• TASK DETAILS:
Below is a listing. Write out exactly its lines between the one holding "V22L beside target" and the one holding "Q: Do Q25P, N36W, E39L", inclusive.

• EXERCISE INPUTS:
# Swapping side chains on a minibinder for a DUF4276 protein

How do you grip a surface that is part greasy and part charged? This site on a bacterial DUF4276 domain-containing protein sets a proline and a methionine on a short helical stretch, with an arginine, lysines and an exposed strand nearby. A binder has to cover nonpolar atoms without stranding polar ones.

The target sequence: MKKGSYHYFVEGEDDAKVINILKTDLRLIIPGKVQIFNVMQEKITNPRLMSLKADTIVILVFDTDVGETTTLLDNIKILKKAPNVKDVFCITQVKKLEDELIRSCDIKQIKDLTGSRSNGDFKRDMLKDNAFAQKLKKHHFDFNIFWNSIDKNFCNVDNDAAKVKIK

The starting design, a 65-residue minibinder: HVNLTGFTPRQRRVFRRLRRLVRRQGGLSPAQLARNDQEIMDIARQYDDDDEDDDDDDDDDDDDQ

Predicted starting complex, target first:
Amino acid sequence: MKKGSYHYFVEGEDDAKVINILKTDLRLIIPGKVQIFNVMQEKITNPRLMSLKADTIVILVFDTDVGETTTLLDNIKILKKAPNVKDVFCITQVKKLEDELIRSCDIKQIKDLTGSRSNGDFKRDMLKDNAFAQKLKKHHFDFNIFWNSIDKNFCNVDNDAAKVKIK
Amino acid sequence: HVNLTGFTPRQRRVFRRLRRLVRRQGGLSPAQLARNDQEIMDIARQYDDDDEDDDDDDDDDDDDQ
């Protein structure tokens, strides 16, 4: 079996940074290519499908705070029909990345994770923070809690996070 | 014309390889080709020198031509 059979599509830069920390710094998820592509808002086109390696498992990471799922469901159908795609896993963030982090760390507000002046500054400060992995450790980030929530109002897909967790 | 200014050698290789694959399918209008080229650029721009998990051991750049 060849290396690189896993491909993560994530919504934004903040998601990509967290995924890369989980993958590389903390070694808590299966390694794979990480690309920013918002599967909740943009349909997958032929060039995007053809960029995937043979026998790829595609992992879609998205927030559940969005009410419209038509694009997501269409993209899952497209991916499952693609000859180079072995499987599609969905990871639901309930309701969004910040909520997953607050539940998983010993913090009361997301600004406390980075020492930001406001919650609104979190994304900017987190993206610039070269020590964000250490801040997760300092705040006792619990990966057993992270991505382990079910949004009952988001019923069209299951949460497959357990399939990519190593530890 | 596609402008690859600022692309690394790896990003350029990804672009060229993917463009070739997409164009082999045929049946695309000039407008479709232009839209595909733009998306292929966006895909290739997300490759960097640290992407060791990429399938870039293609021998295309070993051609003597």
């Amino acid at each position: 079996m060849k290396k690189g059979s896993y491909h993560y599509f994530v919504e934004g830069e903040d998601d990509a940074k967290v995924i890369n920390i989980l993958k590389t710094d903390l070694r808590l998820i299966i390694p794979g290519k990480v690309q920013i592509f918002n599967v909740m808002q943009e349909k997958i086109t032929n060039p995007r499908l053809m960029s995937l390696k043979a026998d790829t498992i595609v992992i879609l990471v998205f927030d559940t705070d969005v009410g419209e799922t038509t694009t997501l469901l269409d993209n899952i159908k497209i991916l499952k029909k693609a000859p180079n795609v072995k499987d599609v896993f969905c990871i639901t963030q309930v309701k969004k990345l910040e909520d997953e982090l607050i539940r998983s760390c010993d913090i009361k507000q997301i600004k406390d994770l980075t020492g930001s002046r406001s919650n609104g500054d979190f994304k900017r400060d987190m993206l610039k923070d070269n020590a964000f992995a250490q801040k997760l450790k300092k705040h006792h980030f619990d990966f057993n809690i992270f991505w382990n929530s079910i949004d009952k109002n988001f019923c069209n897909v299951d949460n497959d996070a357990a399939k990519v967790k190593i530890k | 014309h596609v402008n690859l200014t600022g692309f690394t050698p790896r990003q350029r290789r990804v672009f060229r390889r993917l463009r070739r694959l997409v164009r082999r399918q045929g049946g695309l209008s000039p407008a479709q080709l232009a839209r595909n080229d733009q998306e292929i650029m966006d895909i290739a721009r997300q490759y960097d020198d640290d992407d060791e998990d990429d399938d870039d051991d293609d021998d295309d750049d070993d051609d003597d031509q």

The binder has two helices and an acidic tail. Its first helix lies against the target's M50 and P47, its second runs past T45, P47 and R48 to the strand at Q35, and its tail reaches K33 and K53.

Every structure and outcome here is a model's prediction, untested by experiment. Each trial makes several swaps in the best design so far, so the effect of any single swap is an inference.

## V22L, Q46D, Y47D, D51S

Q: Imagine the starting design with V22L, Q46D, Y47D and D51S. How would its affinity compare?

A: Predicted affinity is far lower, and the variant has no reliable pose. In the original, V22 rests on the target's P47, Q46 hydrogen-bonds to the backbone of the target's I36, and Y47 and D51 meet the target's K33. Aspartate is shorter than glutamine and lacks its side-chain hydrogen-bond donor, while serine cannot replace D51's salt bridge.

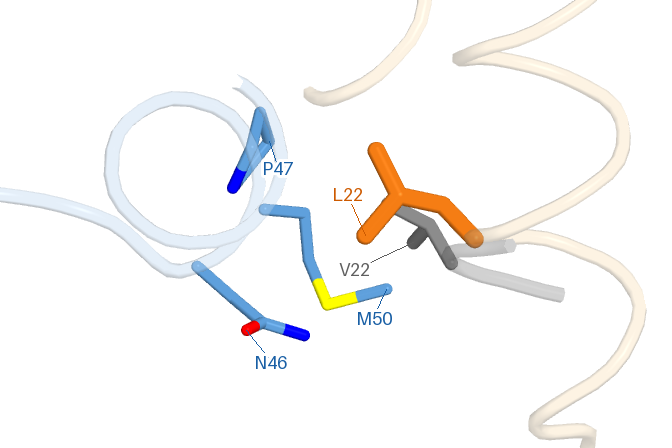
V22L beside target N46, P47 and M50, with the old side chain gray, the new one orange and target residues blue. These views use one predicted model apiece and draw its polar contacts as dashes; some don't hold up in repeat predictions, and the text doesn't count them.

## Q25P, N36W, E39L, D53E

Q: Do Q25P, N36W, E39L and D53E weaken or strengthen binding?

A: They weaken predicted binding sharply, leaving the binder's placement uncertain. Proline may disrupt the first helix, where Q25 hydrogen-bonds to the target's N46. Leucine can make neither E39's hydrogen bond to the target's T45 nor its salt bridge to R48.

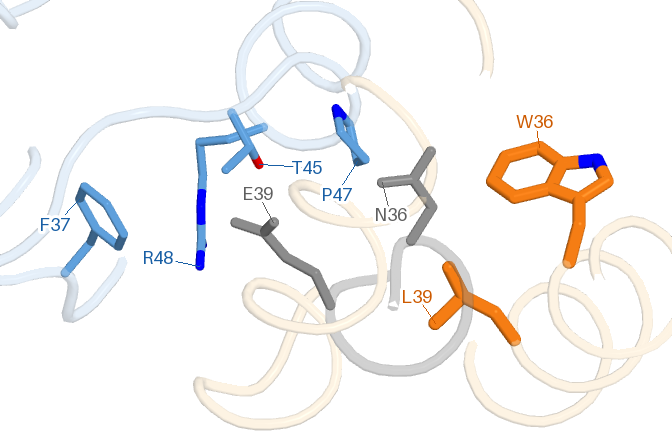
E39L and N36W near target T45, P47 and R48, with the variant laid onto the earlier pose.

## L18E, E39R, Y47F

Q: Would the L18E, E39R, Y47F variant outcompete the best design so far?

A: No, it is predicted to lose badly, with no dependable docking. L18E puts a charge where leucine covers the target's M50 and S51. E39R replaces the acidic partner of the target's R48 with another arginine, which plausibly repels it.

• SOLUTION FOR THIS PROBLEM:
V22L beside target N46, P47 and M50, with the old side chain gray, the new one orange and target residues blue. These views use one predicted model apiece and draw its polar contacts as dashes; some don't hold up in repeat predictions, and the text doesn't count them.

## Q25P, N36W, E39L, D53E

Q: Do Q25P, N36W, E39L and D53E weaken or strengthen binding?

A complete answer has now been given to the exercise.